FIG. 1 is a skeleton diagram of a first embodiment of the present invention, FIG. 2 is a circuit diagram of a hydraulic control device, FIG. 3 is a shift diagram, and FIG. 4 is a flowchart showing the operation of the control circuit. 6... Input shaft, 7... Direct connection gear, 8... Dog clutch, 10... ■ Belt type continuously variable transmission section, 20...
・Power intermittent clutch, 28... Counter gear (direct connection gear), 30... Differential device, 31...
・Output shaft, 32... Shift fork, 35... Direct connection switch, 40... Pulley control valve, 50... Kickdown control valve, 60... Throttle valve,
70...Clutch control valve, 80...Lockup control valve, 90...Actuator, 100...

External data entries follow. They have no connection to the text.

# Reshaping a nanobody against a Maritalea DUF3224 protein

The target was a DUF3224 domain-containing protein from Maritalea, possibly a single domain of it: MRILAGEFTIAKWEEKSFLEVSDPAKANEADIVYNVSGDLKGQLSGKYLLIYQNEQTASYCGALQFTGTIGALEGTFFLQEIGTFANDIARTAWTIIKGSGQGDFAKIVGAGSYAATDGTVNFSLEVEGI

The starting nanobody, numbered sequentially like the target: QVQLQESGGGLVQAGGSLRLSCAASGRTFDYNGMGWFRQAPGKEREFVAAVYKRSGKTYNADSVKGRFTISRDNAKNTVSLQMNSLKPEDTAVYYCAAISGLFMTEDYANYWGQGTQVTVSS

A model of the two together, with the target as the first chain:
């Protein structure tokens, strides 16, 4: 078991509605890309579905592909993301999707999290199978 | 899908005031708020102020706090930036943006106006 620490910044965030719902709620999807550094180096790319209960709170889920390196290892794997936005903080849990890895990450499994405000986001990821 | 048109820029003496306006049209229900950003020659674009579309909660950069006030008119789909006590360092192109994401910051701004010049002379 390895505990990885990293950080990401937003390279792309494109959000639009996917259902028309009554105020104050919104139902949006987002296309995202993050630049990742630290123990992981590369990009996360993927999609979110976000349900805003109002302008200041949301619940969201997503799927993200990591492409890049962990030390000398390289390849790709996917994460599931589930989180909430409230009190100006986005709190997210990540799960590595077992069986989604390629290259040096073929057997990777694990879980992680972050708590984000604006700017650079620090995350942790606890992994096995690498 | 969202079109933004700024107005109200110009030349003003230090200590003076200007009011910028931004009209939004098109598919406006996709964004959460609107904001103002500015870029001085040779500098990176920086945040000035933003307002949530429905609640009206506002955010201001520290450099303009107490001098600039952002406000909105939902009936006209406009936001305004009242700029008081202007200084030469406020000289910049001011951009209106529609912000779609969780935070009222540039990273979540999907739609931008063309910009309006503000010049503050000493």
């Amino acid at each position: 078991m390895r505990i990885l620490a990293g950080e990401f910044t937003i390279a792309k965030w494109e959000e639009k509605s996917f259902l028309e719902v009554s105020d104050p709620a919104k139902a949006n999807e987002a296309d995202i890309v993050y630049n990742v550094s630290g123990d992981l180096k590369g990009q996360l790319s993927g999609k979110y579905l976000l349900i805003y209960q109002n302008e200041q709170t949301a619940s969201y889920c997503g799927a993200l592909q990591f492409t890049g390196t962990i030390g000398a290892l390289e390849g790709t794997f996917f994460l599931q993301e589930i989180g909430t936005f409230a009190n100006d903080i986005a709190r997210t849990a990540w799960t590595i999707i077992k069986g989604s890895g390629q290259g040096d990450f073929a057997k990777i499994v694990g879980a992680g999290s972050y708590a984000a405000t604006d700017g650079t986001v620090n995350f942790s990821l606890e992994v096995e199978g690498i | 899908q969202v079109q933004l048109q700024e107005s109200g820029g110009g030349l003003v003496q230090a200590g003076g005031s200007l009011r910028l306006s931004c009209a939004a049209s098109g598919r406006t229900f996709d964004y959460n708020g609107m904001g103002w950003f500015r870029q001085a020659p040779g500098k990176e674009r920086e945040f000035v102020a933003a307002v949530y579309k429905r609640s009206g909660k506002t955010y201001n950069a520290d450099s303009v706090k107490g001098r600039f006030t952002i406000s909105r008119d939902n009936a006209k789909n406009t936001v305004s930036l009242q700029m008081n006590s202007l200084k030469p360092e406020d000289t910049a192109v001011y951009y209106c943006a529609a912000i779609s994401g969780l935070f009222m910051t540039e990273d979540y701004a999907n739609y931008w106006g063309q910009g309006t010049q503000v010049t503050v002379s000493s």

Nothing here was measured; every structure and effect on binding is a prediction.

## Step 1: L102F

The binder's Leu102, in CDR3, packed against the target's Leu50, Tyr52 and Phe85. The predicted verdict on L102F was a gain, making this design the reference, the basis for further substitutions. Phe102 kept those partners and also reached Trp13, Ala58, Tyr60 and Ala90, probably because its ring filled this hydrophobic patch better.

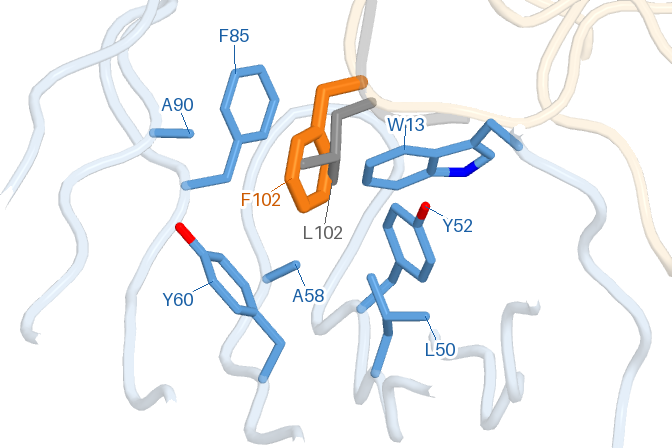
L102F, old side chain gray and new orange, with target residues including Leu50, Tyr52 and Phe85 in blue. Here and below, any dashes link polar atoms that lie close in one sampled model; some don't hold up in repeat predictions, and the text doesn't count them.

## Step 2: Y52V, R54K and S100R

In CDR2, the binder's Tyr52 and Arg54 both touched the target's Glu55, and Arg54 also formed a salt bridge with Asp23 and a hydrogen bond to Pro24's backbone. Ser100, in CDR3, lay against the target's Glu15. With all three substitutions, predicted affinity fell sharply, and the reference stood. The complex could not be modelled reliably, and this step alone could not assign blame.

- Control circuit, 101-103... solenoid valve.

Claims (1)

[Claims] (1) A direct drive path including a direct gear train and a belt drive path including a V-belt continuously variable transmission section are provided in parallel between the input shaft and the output shaft, and when the direct drive path is in the middle of the direct drive path, A transmission that is provided with a dog clutch that is engaged, and a power intermittent clutch that is engaged when the belt is driven in the middle of the belt drive path, and the gear ratio of the direct drive path is on the lower speed side than the maximum speed ratio of the belt drive path. When switching from belt drive to direct drive, the gear ratio of the belt drive path is controlled reciprocally using the direct drive gear ratio as the target value, and when the dog clutch operates to the direct drive position, this is detected by the direct drive switch, and the above A direct-coupling control method for a transmission characterized by terminating reciprocating control.